# [INPUT]

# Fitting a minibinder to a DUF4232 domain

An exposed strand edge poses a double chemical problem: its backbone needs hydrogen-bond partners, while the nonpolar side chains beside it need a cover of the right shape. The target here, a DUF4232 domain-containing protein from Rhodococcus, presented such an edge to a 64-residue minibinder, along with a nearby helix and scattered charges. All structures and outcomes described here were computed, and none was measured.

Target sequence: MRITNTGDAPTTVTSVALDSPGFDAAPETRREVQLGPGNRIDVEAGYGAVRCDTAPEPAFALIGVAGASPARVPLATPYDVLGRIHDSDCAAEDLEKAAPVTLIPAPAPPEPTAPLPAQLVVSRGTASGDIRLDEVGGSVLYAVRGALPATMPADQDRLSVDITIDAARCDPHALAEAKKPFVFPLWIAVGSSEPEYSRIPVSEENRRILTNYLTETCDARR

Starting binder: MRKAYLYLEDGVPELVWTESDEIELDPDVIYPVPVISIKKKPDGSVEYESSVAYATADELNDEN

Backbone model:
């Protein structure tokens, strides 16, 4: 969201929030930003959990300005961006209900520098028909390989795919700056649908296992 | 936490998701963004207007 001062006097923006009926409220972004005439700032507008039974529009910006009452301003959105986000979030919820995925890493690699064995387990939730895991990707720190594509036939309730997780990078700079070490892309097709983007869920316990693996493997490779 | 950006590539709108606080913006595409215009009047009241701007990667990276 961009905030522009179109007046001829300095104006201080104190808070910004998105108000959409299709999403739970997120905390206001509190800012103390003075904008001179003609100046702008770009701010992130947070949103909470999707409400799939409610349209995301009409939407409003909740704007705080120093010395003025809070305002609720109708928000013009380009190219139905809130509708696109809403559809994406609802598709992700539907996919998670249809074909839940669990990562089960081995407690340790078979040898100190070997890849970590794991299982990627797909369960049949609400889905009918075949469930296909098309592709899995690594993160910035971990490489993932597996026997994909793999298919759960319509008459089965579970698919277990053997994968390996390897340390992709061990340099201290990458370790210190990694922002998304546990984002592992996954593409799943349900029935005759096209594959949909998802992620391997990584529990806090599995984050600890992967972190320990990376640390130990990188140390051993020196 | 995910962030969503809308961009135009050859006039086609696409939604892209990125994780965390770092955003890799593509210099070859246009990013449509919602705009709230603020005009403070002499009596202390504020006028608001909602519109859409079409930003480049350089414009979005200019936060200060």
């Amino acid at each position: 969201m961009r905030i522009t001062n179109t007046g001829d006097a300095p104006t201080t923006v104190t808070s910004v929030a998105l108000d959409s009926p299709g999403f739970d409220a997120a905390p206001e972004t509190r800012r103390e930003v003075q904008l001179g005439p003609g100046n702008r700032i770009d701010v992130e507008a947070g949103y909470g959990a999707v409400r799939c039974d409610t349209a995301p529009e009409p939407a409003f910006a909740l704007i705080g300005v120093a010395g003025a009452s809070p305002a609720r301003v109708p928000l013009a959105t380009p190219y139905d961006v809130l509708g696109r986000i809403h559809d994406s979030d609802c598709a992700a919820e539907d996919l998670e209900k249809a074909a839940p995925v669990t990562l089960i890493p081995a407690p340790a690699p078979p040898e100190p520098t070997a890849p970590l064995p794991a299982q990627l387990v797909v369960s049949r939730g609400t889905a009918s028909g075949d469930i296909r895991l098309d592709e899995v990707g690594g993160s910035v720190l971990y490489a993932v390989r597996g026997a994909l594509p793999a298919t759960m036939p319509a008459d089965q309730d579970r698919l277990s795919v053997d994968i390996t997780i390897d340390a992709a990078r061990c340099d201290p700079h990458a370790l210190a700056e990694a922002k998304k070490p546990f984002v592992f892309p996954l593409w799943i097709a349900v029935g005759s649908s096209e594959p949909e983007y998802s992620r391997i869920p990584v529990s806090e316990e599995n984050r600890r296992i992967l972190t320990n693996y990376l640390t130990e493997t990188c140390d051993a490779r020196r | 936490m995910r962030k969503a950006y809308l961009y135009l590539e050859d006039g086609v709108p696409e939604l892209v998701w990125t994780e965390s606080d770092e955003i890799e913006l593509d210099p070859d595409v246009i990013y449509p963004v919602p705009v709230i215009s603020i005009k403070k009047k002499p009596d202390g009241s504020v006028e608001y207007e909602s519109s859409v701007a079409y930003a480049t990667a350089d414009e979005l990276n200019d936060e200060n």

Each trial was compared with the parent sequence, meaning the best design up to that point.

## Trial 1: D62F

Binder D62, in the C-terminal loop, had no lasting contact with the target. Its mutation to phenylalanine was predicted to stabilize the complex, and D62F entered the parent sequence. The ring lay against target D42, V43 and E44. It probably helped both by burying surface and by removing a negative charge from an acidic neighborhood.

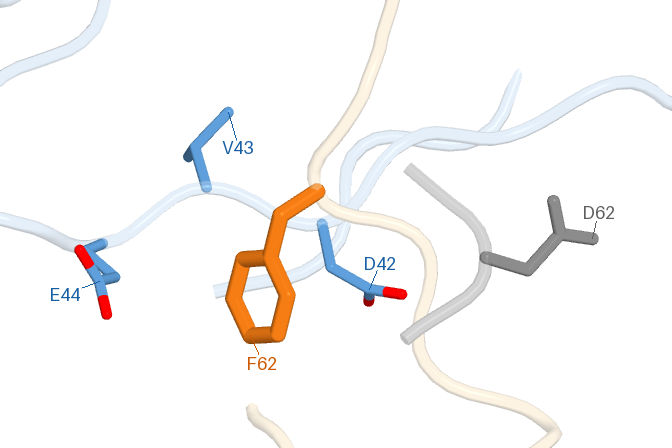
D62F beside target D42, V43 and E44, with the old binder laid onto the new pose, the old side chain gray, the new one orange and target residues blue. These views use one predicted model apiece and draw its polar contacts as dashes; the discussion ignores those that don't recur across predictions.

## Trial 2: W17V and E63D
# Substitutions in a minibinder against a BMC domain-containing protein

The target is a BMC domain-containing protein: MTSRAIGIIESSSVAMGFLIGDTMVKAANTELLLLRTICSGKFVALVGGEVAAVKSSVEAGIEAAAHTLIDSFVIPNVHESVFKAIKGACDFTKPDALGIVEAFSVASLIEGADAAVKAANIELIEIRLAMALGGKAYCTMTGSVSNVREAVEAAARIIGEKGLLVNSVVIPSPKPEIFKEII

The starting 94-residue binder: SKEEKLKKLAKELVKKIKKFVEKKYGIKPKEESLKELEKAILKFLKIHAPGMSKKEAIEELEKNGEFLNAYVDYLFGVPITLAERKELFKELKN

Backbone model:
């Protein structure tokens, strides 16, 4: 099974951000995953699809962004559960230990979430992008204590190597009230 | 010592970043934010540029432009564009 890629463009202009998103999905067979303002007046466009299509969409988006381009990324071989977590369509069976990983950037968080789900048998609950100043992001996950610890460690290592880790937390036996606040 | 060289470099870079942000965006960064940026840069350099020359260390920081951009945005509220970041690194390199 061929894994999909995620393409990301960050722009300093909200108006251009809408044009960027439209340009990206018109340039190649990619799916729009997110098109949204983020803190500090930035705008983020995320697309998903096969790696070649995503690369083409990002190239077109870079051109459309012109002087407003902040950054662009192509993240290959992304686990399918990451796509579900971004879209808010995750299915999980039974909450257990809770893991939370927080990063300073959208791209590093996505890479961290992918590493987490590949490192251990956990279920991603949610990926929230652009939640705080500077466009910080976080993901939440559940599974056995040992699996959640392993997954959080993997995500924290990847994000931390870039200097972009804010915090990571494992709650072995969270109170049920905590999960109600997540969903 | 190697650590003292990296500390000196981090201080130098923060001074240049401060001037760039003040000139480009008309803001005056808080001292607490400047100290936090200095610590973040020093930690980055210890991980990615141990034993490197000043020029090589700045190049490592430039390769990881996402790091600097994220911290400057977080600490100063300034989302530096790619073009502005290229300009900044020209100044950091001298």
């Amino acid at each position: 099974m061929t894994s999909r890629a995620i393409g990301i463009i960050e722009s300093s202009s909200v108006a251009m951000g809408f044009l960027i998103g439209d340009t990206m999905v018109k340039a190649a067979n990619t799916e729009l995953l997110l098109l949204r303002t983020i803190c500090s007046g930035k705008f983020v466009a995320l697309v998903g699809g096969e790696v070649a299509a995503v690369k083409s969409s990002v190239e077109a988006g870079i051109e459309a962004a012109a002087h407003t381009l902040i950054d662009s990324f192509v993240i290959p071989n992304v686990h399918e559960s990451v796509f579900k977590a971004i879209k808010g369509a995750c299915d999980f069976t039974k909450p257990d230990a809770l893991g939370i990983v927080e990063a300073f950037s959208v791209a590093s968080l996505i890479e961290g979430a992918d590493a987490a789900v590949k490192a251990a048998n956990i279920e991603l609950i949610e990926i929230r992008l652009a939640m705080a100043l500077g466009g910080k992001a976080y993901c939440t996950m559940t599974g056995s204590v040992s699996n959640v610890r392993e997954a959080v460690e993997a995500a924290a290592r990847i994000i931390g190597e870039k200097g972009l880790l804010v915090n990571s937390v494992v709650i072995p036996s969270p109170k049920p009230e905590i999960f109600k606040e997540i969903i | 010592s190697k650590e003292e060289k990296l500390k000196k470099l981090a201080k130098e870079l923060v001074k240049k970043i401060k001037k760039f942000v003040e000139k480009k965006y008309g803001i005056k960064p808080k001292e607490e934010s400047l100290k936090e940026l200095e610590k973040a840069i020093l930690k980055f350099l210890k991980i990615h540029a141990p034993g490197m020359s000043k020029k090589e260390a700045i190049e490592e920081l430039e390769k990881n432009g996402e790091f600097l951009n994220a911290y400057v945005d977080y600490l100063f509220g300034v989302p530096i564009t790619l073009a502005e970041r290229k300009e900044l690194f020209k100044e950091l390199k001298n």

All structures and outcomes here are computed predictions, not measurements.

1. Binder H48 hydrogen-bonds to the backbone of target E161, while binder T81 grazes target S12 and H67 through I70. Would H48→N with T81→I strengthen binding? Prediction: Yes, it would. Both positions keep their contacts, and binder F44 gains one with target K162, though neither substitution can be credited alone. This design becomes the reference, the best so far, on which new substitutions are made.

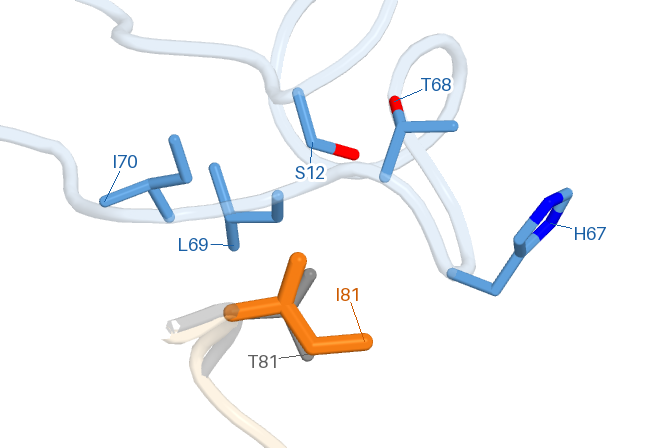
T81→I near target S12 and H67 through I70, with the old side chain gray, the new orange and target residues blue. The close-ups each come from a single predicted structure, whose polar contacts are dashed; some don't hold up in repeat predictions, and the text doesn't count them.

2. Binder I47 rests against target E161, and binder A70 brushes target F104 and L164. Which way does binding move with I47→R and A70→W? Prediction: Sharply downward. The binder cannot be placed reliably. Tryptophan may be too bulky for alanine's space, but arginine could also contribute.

# [TASK OBJECTIVE]
Copy out all the lines of the records that include "sequence".

# [RESULT FOR THIS EXERCISE]
Target sequence: MRITNTGDAPTTVTSVALDSPGFDAAPETRREVQLGPGNRIDVEAGYGAVRCDTAPEPAFALIGVAGASPARVPLATPYDVLGRIHDSDCAAEDLEKAAPVTLIPAPAPPEPTAPLPAQLVVSRGTASGDIRLDEVGGSVLYAVRGALPATMPADQDRLSVDITIDAARCDPHALAEAKKPFVFPLWIAVGSSEPEYSRIPVSEENRRILTNYLTETCDARR
Each trial was compared with the parent sequence, meaning the best design up to that point.
Binder D62, in the C-terminal loop, had no lasting contact with the target. Its mutation to phenylalanine was predicted to stabilize the complex, and D62F entered the parent sequence. The ring lay against target D42, V43 and E44. It probably helped both by burying surface and by removing a negative charge from an acidic neighborhood.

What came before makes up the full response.